* [DIRECTIONS] For this exercise, copy exactly the lines below from the one with "## Candidate 8" through the one with "## Candidate 10" and leave out the pictures.

Stored data
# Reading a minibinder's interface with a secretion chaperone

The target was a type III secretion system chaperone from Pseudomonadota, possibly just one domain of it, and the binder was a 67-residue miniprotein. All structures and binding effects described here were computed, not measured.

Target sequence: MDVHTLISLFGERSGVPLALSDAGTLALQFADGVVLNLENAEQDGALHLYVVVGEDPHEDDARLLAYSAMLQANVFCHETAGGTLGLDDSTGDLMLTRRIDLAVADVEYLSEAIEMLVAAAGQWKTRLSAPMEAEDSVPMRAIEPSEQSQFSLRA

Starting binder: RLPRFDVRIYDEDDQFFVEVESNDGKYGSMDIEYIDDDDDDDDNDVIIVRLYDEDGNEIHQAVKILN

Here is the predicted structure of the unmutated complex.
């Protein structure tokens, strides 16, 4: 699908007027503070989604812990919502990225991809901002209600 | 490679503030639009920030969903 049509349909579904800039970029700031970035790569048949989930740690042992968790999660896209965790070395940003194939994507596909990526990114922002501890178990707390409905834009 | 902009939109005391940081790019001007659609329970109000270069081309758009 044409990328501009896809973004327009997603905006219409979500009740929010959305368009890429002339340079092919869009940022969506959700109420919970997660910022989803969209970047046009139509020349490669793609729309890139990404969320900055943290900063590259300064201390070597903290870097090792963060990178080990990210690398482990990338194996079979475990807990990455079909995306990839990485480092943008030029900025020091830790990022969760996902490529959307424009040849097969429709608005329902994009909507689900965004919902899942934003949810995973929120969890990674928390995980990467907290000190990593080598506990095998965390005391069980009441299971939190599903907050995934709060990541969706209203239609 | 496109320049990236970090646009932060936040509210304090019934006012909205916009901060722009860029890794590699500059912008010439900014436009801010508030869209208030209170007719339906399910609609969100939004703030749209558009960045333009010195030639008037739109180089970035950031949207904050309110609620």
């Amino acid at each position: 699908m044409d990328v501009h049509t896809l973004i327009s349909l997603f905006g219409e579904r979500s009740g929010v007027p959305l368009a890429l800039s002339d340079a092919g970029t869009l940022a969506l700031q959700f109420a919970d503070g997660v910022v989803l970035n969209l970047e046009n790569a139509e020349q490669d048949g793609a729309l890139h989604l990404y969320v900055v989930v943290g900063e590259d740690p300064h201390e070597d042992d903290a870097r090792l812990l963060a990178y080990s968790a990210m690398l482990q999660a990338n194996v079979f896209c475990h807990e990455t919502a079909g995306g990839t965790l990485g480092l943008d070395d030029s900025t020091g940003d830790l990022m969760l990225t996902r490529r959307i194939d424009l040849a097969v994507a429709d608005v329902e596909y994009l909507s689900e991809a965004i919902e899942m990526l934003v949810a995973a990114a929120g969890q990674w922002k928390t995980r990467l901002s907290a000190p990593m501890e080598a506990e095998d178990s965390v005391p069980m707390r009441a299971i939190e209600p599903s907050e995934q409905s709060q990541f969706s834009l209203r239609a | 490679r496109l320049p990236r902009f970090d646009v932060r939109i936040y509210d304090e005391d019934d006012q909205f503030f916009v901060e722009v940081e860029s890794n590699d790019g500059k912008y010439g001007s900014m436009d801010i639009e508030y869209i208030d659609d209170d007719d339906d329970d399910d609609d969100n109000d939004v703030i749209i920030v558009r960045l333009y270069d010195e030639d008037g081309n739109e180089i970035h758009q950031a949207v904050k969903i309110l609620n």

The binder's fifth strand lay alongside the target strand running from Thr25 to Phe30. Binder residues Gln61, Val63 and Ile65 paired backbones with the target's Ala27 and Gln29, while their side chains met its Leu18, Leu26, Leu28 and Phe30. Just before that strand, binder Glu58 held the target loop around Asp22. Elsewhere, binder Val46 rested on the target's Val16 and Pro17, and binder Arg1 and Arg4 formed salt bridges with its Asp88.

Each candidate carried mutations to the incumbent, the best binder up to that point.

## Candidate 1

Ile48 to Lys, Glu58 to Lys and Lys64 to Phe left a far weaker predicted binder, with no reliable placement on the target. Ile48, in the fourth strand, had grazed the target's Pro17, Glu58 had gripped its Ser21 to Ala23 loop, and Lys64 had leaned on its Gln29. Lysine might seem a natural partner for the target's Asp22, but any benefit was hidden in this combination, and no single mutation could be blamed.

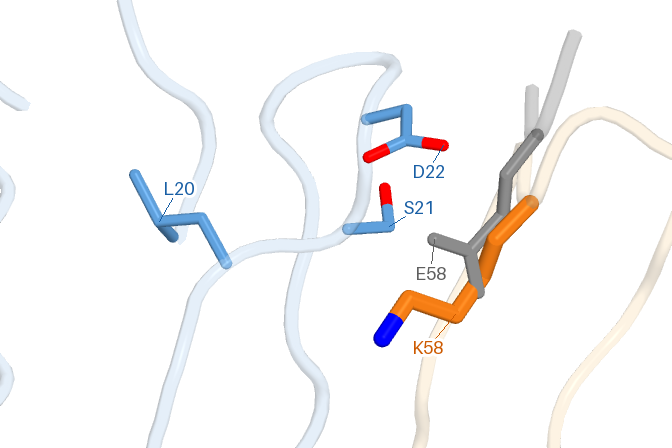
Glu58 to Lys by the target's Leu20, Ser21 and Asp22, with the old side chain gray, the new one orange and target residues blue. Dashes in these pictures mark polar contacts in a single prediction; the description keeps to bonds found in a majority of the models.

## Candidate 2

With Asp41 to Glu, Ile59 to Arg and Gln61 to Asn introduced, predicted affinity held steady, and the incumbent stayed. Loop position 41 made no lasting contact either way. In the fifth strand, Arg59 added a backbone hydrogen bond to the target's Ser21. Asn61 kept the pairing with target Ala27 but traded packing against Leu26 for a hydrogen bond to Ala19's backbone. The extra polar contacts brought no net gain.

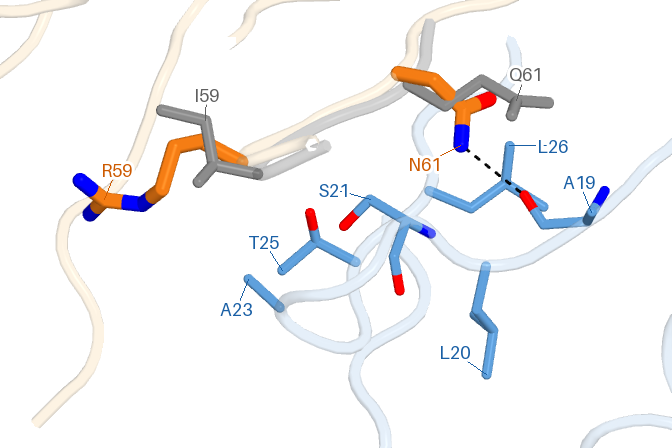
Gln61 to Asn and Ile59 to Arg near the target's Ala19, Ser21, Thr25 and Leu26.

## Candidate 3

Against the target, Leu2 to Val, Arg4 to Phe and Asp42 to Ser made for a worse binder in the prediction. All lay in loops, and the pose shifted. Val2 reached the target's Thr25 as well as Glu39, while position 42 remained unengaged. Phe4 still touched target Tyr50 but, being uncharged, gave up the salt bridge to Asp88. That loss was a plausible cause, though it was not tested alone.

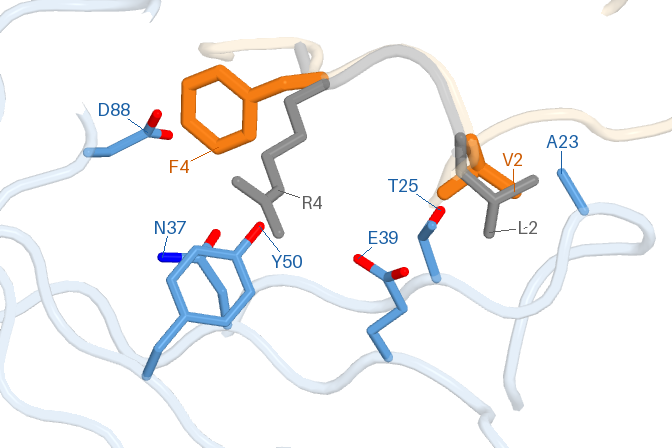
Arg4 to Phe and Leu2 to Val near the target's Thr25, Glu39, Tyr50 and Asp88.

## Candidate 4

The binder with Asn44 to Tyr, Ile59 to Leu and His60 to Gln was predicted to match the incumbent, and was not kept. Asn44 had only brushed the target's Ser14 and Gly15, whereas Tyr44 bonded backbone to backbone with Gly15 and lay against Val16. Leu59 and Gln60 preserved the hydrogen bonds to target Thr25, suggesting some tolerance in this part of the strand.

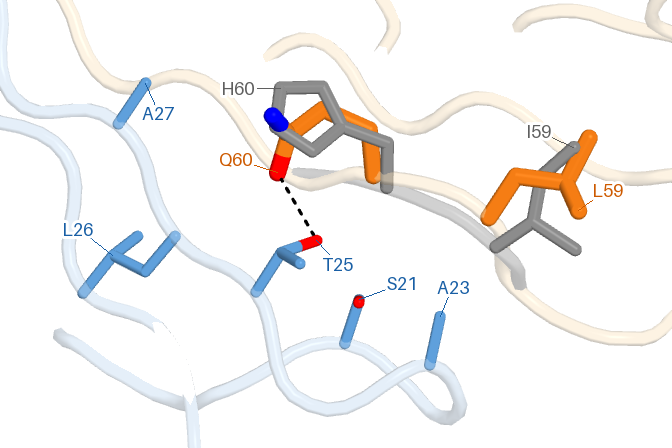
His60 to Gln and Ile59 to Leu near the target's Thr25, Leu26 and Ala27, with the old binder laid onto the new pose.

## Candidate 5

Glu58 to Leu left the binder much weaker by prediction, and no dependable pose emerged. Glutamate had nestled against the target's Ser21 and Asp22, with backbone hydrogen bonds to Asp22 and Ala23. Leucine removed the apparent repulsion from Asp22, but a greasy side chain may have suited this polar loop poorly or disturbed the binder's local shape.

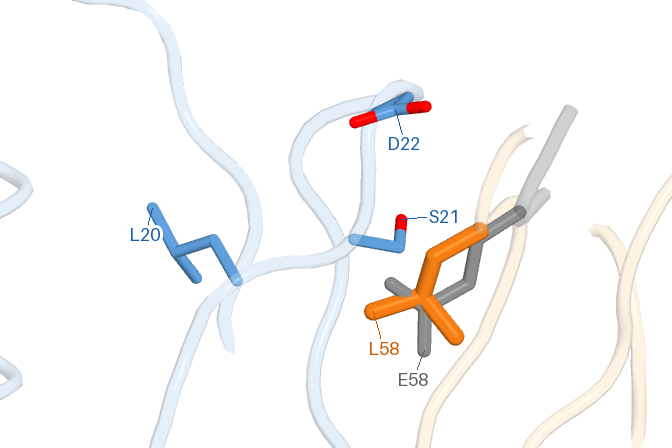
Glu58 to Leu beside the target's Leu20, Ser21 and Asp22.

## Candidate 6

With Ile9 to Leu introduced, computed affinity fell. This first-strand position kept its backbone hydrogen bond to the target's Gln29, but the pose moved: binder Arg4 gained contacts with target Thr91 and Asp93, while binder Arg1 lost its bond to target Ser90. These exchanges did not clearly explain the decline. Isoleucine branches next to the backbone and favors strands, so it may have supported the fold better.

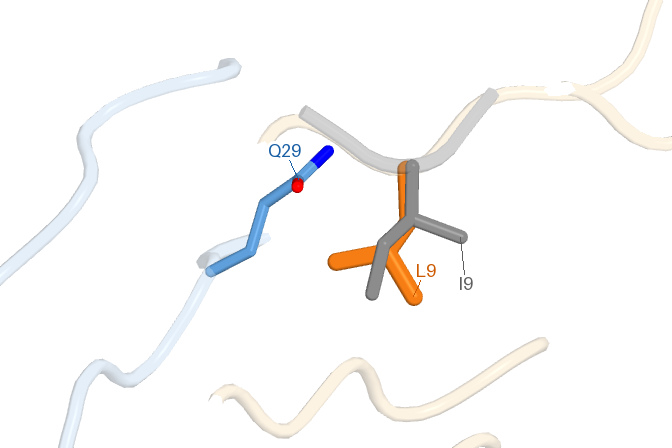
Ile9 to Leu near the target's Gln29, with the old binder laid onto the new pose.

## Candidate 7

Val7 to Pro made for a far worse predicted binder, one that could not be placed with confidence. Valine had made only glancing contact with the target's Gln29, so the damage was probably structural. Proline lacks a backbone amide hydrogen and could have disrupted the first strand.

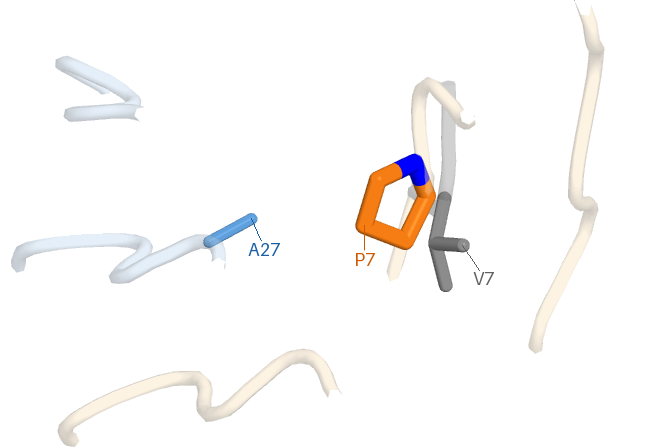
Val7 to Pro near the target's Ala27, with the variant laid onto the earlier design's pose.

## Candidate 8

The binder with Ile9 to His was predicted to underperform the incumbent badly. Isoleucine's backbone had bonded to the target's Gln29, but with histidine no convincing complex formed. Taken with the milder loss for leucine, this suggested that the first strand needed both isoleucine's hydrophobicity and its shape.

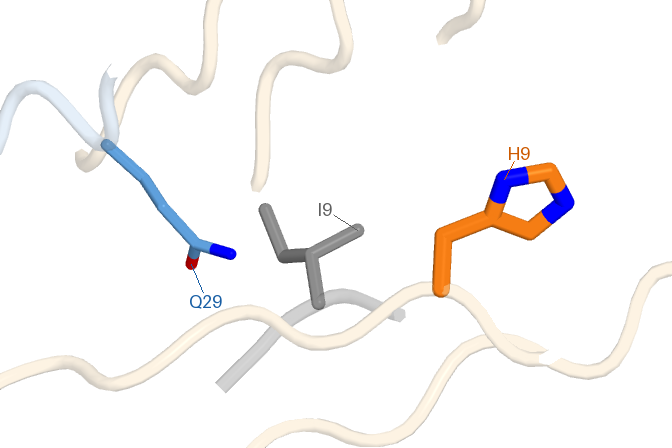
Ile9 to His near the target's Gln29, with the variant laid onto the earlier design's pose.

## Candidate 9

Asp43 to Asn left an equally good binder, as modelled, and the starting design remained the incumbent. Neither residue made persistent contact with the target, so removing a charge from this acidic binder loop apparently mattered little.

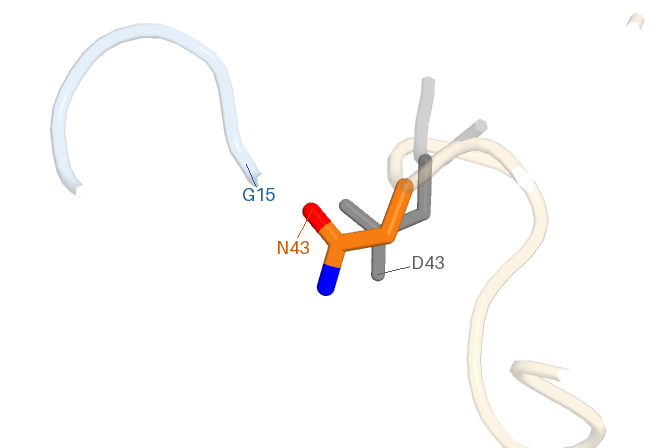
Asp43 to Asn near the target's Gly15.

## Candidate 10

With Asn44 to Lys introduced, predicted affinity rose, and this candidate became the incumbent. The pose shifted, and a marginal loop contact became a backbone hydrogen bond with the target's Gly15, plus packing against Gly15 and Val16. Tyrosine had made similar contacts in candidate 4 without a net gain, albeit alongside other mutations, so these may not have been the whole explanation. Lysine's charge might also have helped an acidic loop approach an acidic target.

* [RESPONSE FOR THIS EXERCISE]
## Candidate 8

The binder with Ile9 to His was predicted to underperform the incumbent badly. Isoleucine's backbone had bonded to the target's Gln29, but with histidine no convincing complex formed. Taken with the milder loss for leucine, this suggested that the first strand needed both isoleucine's hydrophobicity and its shape.

Ile9 to His near the target's Gln29, with the variant laid onto the earlier design's pose.

## Candidate 9

Asp43 to Asn left an equally good binder, as modelled, and the starting design remained the incumbent. Neither residue made persistent contact with the target, so removing a charge from this acidic binder loop apparently mattered little.

Asp43 to Asn near the target's Gly15.

## Candidate 10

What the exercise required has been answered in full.